- _Source material_
--------------------------------

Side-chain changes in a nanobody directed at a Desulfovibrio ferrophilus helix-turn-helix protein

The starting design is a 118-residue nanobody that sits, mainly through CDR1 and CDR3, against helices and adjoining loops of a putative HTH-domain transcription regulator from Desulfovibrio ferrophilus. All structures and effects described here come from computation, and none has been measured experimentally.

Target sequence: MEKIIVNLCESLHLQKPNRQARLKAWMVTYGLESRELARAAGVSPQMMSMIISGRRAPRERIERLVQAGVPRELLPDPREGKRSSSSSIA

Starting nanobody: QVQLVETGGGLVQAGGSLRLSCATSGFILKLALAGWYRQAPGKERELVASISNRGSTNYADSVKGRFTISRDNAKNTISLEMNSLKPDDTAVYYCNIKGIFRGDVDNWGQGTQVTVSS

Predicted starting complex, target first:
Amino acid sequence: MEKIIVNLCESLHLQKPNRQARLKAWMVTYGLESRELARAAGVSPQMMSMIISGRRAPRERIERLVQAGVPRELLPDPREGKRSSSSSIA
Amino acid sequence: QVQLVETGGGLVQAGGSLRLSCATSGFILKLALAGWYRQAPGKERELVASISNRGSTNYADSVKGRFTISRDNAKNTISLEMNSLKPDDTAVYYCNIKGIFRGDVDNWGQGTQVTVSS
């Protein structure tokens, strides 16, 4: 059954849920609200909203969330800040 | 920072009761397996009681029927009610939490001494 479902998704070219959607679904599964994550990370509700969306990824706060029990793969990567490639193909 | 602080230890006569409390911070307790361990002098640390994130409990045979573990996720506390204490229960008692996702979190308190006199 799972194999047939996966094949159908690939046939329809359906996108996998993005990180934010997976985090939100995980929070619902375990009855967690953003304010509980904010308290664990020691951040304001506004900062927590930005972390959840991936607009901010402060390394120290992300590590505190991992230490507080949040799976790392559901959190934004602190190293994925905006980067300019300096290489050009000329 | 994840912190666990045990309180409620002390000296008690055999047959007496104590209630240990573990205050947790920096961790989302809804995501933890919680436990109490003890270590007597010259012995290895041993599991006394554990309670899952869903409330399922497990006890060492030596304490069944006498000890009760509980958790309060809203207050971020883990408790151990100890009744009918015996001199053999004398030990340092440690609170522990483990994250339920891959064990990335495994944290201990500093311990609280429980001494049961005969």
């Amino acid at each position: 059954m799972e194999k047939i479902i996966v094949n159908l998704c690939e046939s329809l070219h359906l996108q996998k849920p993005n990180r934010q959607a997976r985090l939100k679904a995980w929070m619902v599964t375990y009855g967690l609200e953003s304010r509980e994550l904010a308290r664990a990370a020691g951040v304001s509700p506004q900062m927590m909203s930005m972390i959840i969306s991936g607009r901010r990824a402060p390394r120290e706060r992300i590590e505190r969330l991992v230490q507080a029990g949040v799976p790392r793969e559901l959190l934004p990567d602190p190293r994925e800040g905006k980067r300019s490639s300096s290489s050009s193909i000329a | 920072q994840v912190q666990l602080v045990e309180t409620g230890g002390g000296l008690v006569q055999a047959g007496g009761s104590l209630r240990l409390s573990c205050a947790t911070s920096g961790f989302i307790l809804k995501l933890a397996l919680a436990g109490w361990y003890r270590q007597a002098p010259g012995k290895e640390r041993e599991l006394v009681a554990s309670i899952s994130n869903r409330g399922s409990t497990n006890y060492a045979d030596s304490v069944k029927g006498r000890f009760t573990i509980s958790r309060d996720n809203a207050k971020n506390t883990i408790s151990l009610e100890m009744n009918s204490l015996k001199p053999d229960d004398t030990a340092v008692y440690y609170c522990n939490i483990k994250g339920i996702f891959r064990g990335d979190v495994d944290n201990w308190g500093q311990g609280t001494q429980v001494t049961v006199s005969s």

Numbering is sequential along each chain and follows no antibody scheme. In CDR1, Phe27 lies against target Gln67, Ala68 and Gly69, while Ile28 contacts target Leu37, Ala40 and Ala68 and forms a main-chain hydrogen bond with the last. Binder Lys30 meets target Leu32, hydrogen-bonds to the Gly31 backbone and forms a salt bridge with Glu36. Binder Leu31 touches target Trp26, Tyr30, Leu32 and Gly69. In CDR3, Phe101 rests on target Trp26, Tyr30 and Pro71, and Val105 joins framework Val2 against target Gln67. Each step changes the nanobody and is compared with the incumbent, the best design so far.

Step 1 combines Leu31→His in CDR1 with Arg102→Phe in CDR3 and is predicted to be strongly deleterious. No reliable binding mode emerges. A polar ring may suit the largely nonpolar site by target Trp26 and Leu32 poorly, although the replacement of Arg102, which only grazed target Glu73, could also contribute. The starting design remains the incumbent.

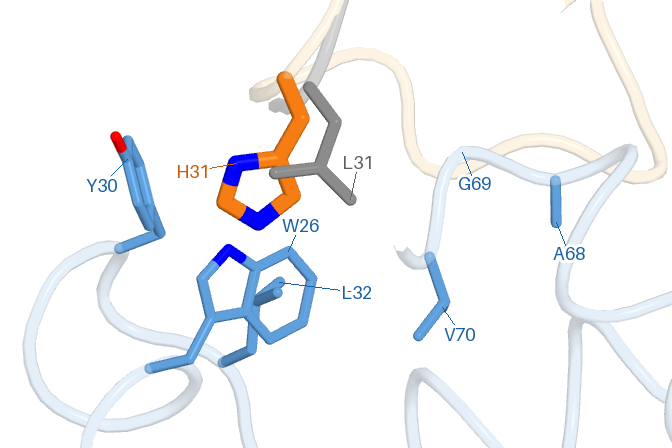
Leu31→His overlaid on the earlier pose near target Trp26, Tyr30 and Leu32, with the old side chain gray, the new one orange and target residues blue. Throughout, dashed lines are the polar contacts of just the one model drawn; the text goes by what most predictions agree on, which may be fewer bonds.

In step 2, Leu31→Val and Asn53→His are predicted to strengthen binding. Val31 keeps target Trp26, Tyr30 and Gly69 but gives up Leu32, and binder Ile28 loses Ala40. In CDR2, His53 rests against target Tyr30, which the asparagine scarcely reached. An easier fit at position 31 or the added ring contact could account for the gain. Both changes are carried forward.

--------------------------------

- _What the exercise asks_
The listing must be repeated word for word, and none of its pictures may appear in the copy.

- _Task solution_
Side-chain changes in a nanobody directed at a Desulfovibrio ferrophilus helix-turn-helix protein

The starting design is a 118-residue nanobody that sits, mainly through CDR1 and CDR3, against helices and adjoining loops of a putative HTH-domain transcription regulator from Desulfovibrio ferrophilus. All structures and effects described here come from computation, and none has been measured experimentally.

Target sequence: MEKIIVNLCESLHLQKPNRQARLKAWMVTYGLESRELARAAGVSPQMMSMIISGRRAPRERIERLVQAGVPRELLPDPREGKRSSSSSIA

Starting nanobody: QVQLVETGGGLVQAGGSLRLSCATSGFILKLALAGWYRQAPGKERELVASISNRGSTNYADSVKGRFTISRDNAKNTISLEMNSLKPDDTAVYYCNIKGIFRGDVDNWGQGTQVTVSS

Predicted starting complex, target first:
Amino acid sequence: MEKIIVNLCESLHLQKPNRQARLKAWMVTYGLESRELARAAGVSPQMMSMIISGRRAPRERIERLVQAGVPRELLPDPREGKRSSSSSIA
Amino acid sequence: QVQLVETGGGLVQAGGSLRLSCATSGFILKLALAGWYRQAPGKERELVASISNRGSTNYADSVKGRFTISRDNAKNTISLEMNSLKPDDTAVYYCNIKGIFRGDVDNWGQGTQVTVSS
């Protein structure tokens, strides 16, 4: 059954849920609200909203969330800040 | 920072009761397996009681029927009610939490001494 479902998704070219959607679904599964994550990370509700969306990824706060029990793969990567490639193909 | 602080230890006569409390911070307790361990002098640390994130409990045979573990996720506390204490229960008692996702979190308190006199 799972194999047939996966094949159908690939046939329809359906996108996998993005990180934010997976985090939100995980929070619902375990009855967690953003304010509980904010308290664990020691951040304001506004900062927590930005972390959840991936607009901010402060390394120290992300590590505190991992230490507080949040799976790392559901959190934004602190190293994925905006980067300019300096290489050009000329 | 994840912190666990045990309180409620002390000296008690055999047959007496104590209630240990573990205050947790920096961790989302809804995501933890919680436990109490003890270590007597010259012995290895041993599991006394554990309670899952869903409330399922497990006890060492030596304490069944006498000890009760509980958790309060809203207050971020883990408790151990100890009744009918015996001199053999004398030990340092440690609170522990483990994250339920891959064990990335495994944290201990500093311990609280429980001494049961005969």
């Amino acid at each position: 059954m799972e194999k047939i479902i996966v094949n159908l998704c690939e046939s329809l070219h359906l996108q996998k849920p993005n990180r934010q959607a997976r985090l939100k679904a995980w929070m619902v599964t375990y009855g967690l609200e953003s304010r509980e994550l904010a308290r664990a990370a020691g951040v304001s509700p506004q900062m927590m909203s930005m972390i959840i969306s991936g607009r901010r990824a402060p390394r120290e706060r992300i590590e505190r969330l991992v230490q507080a029990g949040v799976p790392r793969e559901l959190l934004p990567d602190p190293r994925e800040g905006k980067r300019s490639s300096s290489s050009s193909i000329a | 920072q994840v912190q666990l602080v045990e309180t409620g230890g002390g000296l008690v006569q055999a047959g007496g009761s104590l209630r240990l409390s573990c205050a947790t911070s920096g961790f989302i307790l809804k995501l933890a397996l919680a436990g109490w361990y003890r270590q007597a002098p010259g012995k290895e640390r041993e599991l006394v009681a554990s309670i899952s994130n869903r409330g399922s409990t497990n006890y060492a045979d030596s304490v069944k029927g006498r000890f009760t573990i509980s958790r309060d996720n809203a207050k971020n506390t883990i408790s151990l009610e100890m009744n009918s204490l015996k001199p053999d229960d004398t030990a340092v008692y440690y609170c522990n939490i483990k994250g339920i996702f891959r064990g990335d979190v495994d944290n201990w308190g500093q311990g609280t001494q429980v001494t049961v006199s005969s």

Numbering is sequential along each chain and follows no antibody scheme. In CDR1, Phe27 lies against target Gln67, Ala68 and Gly69, while Ile28 contacts target Leu37, Ala40 and Ala68 and forms a main-chain hydrogen bond with the last. Binder Lys30 meets target Leu32, hydrogen-bonds to the Gly31 backbone and forms a salt bridge with Glu36. Binder Leu31 touches target Trp26, Tyr30, Leu32 and Gly69. In CDR3, Phe101 rests on target Trp26, Tyr30 and Pro71, and Val105 joins framework Val2 against target Gln67. Each step changes the nanobody and is compared with the incumbent, the best design so far.

Step 1 combines Leu31→His in CDR1 with Arg102→Phe in CDR3 and is predicted to be strongly deleterious. No reliable binding mode emerges. A polar ring may suit the largely nonpolar site by target Trp26 and Leu32 poorly, although the replacement of Arg102, which only grazed target Glu73, could also contribute. The starting design remains the incumbent.

Leu31→His overlaid on the earlier pose near target Trp26, Tyr30 and Leu32, with the old side chain gray, the new one orange and target residues blue. Throughout, dashed lines are the polar contacts of just the one model drawn; the text goes by what most predictions agree on, which may be fewer bonds.

In step 2, Leu31→Val and Asn53→His are predicted to strengthen binding. Val31 keeps target Trp26, Tyr30 and Gly69 but gives up Leu32, and binder Ile28 loses Ala40. In CDR2, His53 rests against target Tyr30, which the asparagine scarcely reached. An easier fit at position 31 or the added ring contact could account for the gain. Both changes are carried forward.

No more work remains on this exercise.